Arisaydia grimaced. “Ten years ago, even five years ago, I would have believed that myth wholeheartedly, that we needed only the right man to quell all wrongs. But, as you say, it’s been tried, and nothing seems to change in the end. I had to see a lot more of the court to learn what we are up against, and it isn’t just the corruption of courtie
rs, for all that we’re well-supplied with that, too. Taxation is a mess, for one thing. The sporadic plagues have chewed holes in the fabric of the realm. At some golden periods the shortfall was made up for by conquest, I suppose, but it seems every generation we lose more territory than we gain. Reform is resisted by everyone who has an interest in it not taking place at their expense. Including the army, I’m sorry to say. To set one man, no matter how heroic or well-intentioned, up against the whole vast weight of that… and then to excoriate him for his inevitable failure…” He shook his head. “I would say five gods spare me, but there was a cadre of my officers who thought otherwise. And started to go beyond muttering. Evidently, half a year and Patos were not distance enough to save me from their admiration. And the reaction it engendered.”
Arisaydia, Pen noticed, was naming no names, and likely not for the same reasons Pen hadn’t. In his present state it seemed less calculation than habit, and a curious habit it was for a man to have developed.
“Did you not write to the duke of Adria asking for, um, greater distance? That was one of the rumors.” Penric had held the letter in his hand in the duke’s cabinet and read it. The chancellery of Adria was expert in forgeries, both detecting and creating them, but it had been in a scribe’s handwriting, with only Arisaydia’s signature appended. The duke had been frank with Pen about the dubious possibilities, which was why he’d been supposed to sound out the general most discreetly at first. And, should it not prove Arisaydia’s idea, implant it anyway.
“Adria! Certainly not. Why would I treat with Adria? Their sea merchants are little better than pirates, sometimes. Rats with boats, nibbling at our coasts.” Arisaydia’s mouth set. He couldn’t glower yet, but his eyelids tensed, and then his lips parted in pain. “Agh.” He sighed and huddled down in his sheets, obviously tiring.
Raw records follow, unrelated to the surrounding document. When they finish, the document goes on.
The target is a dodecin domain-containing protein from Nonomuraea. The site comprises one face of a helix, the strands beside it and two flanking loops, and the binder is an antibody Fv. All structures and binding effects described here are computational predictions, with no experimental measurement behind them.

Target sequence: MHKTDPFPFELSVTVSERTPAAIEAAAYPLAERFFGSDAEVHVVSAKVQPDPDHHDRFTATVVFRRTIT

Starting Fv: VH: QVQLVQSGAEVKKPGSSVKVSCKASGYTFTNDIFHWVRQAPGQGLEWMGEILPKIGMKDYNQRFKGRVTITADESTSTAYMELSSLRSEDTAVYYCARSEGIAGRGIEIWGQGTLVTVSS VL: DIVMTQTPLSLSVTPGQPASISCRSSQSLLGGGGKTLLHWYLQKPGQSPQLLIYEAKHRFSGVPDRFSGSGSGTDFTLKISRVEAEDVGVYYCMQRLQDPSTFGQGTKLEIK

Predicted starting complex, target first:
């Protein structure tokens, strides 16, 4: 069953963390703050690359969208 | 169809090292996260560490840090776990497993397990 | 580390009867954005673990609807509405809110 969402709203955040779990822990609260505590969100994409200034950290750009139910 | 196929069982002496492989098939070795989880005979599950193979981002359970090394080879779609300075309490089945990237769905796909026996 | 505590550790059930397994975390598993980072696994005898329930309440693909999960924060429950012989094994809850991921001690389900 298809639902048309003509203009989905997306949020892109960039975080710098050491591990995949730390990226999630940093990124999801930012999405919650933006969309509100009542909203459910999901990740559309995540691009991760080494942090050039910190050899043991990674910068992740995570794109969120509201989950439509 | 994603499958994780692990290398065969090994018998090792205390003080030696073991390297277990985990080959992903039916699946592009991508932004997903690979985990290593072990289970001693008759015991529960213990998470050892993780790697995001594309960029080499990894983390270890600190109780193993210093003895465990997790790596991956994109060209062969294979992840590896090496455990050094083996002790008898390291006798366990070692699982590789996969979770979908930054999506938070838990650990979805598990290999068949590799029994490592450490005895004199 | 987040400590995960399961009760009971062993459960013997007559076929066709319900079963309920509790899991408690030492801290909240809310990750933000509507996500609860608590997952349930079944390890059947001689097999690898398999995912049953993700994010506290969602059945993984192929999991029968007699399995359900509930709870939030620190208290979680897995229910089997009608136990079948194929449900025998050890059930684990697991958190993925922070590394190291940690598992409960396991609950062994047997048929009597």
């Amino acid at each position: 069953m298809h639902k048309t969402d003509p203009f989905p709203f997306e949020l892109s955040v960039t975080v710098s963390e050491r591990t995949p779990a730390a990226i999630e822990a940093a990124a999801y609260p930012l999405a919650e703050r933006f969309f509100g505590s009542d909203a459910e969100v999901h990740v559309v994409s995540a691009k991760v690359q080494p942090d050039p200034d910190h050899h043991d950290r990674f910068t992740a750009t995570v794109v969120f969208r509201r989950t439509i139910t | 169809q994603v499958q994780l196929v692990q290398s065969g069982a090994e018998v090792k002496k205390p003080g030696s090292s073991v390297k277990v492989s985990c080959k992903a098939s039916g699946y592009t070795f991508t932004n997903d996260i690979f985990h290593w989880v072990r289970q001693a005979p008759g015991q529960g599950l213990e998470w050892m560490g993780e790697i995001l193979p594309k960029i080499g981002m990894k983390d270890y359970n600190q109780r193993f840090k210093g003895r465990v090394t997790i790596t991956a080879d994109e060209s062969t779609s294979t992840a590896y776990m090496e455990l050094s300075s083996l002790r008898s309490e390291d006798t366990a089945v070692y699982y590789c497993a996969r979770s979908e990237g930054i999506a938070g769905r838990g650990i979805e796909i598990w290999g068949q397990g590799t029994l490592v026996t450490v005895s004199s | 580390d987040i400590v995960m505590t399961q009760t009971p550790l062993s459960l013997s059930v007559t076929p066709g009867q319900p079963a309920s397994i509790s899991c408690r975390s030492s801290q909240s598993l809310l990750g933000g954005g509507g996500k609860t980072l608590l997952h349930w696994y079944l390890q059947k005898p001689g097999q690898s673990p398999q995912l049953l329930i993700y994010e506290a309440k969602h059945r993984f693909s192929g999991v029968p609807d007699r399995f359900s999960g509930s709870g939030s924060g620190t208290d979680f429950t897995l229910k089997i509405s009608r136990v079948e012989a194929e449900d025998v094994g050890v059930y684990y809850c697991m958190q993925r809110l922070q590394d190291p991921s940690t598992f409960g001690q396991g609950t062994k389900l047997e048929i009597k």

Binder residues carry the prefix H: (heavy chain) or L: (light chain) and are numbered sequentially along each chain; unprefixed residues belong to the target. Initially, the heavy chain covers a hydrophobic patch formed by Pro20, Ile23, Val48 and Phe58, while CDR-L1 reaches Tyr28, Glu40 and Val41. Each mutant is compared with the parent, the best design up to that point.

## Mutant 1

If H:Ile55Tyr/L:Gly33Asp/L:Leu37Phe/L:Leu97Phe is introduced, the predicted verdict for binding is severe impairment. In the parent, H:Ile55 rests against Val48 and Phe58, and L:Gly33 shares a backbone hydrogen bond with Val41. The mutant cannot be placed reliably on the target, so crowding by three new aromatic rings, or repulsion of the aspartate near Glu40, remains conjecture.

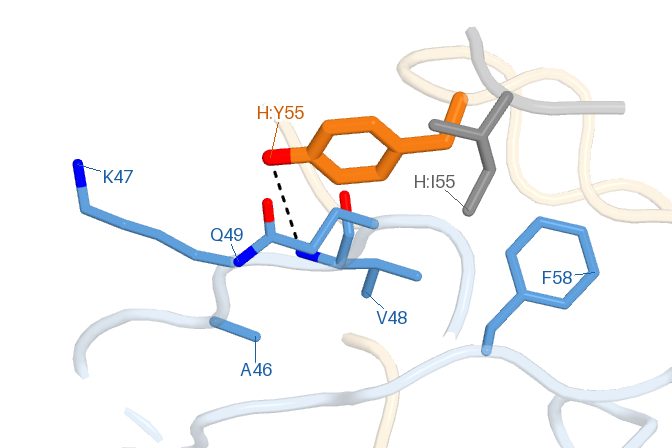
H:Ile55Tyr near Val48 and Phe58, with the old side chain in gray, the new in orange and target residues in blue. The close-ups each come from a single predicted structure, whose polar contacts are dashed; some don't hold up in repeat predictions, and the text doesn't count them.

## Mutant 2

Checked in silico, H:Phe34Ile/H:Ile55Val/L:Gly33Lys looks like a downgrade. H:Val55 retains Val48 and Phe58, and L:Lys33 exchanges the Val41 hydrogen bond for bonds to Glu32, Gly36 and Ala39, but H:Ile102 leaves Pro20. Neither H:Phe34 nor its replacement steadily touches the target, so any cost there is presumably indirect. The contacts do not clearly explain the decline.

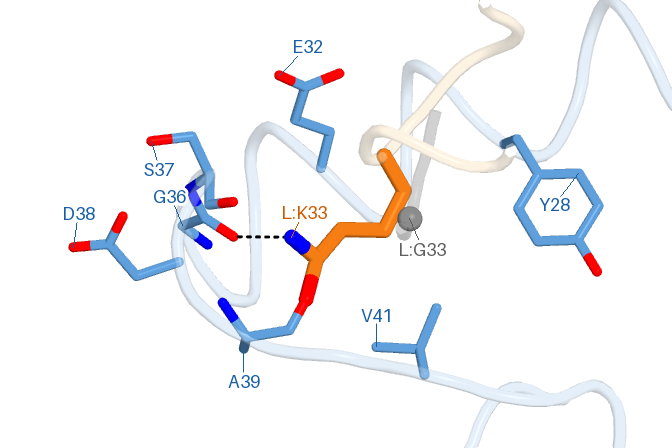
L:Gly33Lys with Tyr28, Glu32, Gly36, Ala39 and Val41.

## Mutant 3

Well, that wasn’t encouraging for Pen’s secondary plan. He had begun to wonder, if he could restore Arisaydia’s sight, if he might persuade him to flee east after all. Not that letting the duke aim Arisaydia at Carpagamo, a country that had never done harm to Pen, seemed a very holy mission, but politics were generally unholy, and that had never kept the Temple from dabbling in them. But he could not have stayed in Martensbridge and kept his sanity, and the archdivine of Adria had promised him a place that did not include duties to the Mother’s Order.